In good ‘ol Scarlet Knight country, my designation is simple. I’m an undergrad studying English and Digital Communications in Media. It’s an odd combination – the former is a degree that gets a lot of shit for being pointless in a STEM-based world, and the latter….well, I’m sure if you quoted it to a random somebody, they’d just sort of stare at you with a blank look on their face. That’s okay, though. Really, that is. I’ve always been a strong believer in keeping your passions within arm’s reach – in not settling for anything that makes you fully compromise that. Otherwise, who are you, really? Your job? Your paycheck? Your house? Where is the dreamer in any of that if you’re not doing something that drives you? What’s real?

Of course, that’s both just my opinion and totally not the point of today’s blog. It’s a bit too heavy for my taste. At least for the moment. :p

But being an English major has given me plenty of avenues to expand on my creative side. I’ve always liked that about the field – it’s more than just quoting antiquated old men and pulling analysis out of your ass. A good half of it is fully devoted to self-expression, something I like to think I’m quite good at. Naturally, to try and hone that, I’ve taken on a lot of advanced creative writing courses in my time at Rutgers so far – trying to glean some knowledge from people who’ve already been published and acknowledged, and some feedback from young wannabes like myself.

In three years – six semesters – I’ve learned two things:

  • Creatively writing about anything other than gender issues in a creative writing course full of gender studies majors will get you crucified.

And more importantly:

  • You will be forced to relearn everything that you thought you taught yourself – reclassified under different, longer names.

And that’s something that I’ve always been iffy about.

To break the creative process into parts – to isolate the deeply personal formative process that is storytelling into specific, segmented stages – has always felt wrong to me. Growing up, no one taught me how to write. Maybe that shows. Maybe it doesn’t. But I didn’t take any lessons as a kid that showed me how to translate the mess in my skull onto a shabbily drawn comic book on a page. I didn’t know the word plot until much later, but I knew how to form one long before I knew how to structure a three part narrative, avoid my fuckin’ adverbs, and stay in active voice at severe risk to life and limb.

It’s the distinction between being a writer and being someone who tells stories, and while one method (I’ll save you the legwork – it’s the former) is tried and true as far as getting published, I feel like the other is infinitely important to at least understand.
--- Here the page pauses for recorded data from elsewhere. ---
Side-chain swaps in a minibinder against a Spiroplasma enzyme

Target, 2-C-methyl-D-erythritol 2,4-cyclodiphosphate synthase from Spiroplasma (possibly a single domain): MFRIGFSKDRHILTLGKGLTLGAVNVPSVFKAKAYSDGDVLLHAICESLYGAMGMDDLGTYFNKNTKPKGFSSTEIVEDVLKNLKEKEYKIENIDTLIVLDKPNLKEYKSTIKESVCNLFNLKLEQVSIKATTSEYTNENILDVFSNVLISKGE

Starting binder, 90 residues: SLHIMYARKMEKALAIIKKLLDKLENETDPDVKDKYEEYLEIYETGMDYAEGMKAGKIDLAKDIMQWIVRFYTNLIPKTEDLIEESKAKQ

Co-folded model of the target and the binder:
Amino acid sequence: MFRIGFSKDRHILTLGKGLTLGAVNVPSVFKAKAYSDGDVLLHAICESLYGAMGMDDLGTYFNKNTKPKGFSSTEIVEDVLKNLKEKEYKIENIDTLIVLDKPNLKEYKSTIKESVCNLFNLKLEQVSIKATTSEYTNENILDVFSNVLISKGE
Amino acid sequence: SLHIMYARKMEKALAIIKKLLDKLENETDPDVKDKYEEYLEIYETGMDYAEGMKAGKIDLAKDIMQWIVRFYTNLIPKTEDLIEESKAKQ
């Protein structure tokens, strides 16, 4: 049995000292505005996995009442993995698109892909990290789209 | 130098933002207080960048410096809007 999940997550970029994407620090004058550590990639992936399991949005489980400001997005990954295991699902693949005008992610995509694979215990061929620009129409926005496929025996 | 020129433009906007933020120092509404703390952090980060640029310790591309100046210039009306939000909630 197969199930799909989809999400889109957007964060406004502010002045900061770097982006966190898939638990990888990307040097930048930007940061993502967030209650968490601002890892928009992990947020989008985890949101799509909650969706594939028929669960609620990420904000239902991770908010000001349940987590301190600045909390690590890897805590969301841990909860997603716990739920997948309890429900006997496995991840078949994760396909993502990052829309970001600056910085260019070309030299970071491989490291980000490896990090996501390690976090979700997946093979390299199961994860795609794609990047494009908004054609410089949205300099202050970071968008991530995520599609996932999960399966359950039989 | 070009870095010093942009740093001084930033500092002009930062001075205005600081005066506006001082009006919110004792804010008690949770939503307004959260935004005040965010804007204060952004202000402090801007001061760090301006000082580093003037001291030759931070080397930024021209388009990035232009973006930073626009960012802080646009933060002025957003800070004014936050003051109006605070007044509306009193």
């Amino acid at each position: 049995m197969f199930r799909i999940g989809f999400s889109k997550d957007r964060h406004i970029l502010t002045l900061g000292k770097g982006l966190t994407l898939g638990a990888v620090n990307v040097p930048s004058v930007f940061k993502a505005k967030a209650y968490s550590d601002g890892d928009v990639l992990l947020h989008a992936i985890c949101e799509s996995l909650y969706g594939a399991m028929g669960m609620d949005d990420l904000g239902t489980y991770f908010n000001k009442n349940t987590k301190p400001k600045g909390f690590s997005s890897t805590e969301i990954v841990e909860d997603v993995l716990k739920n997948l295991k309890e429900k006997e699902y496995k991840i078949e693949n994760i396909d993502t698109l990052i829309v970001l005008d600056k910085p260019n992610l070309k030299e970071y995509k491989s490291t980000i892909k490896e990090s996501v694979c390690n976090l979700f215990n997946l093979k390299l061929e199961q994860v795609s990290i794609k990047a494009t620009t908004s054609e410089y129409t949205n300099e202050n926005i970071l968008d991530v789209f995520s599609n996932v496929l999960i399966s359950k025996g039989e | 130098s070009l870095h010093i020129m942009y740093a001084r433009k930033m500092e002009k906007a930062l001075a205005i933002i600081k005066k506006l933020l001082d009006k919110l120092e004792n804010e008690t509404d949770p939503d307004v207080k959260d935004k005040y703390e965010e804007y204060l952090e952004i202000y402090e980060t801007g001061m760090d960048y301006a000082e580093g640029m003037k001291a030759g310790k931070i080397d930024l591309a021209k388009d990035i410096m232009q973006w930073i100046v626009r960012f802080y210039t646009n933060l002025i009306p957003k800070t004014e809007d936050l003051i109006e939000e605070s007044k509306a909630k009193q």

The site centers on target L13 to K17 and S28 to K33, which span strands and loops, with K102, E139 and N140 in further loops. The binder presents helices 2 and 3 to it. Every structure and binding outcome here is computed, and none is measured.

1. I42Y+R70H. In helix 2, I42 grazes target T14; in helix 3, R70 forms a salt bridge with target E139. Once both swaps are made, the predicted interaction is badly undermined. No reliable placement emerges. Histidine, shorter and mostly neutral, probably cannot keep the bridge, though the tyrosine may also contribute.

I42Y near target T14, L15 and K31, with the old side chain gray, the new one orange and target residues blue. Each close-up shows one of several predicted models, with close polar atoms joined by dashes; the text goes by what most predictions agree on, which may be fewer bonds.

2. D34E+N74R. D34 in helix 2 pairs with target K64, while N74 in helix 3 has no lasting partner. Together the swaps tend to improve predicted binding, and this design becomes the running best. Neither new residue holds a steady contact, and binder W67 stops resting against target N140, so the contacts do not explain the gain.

Don’t misunderstand, though. I think it’s important to at least know the steps taken in successful people’s formative processes. If your published professor took steps A, B, and C and are now published bestsellers, you don’t really have much ground to call them a hack. But by no means should you necessarily glom onto their methodology because you think that now, it’s an authority. It’s a combination of factors that produced a success story – and there are an infinite number of combinations out there. If you’re an aspiring writer, even an unproven one like yours truly, take your lessons with a grain of salt – don’t be afraid to tell them to fuck off and press for your own deviations.

I think, at the core, there’s one important thing that none of my professors have taught me. To be a good storyteller, you need to understand the kind of power that you’re screwing with. You’re creating – and that’s nothing to be scoffed at. Fictional as it might be, this is a world you’ve put down on notebook paper, full to the brim with story, with history, with agony and triumph. You cannot relegate that to steps laid out point by point from a textbook somewhere.

Treat that power with respect, and you’ll do just fine.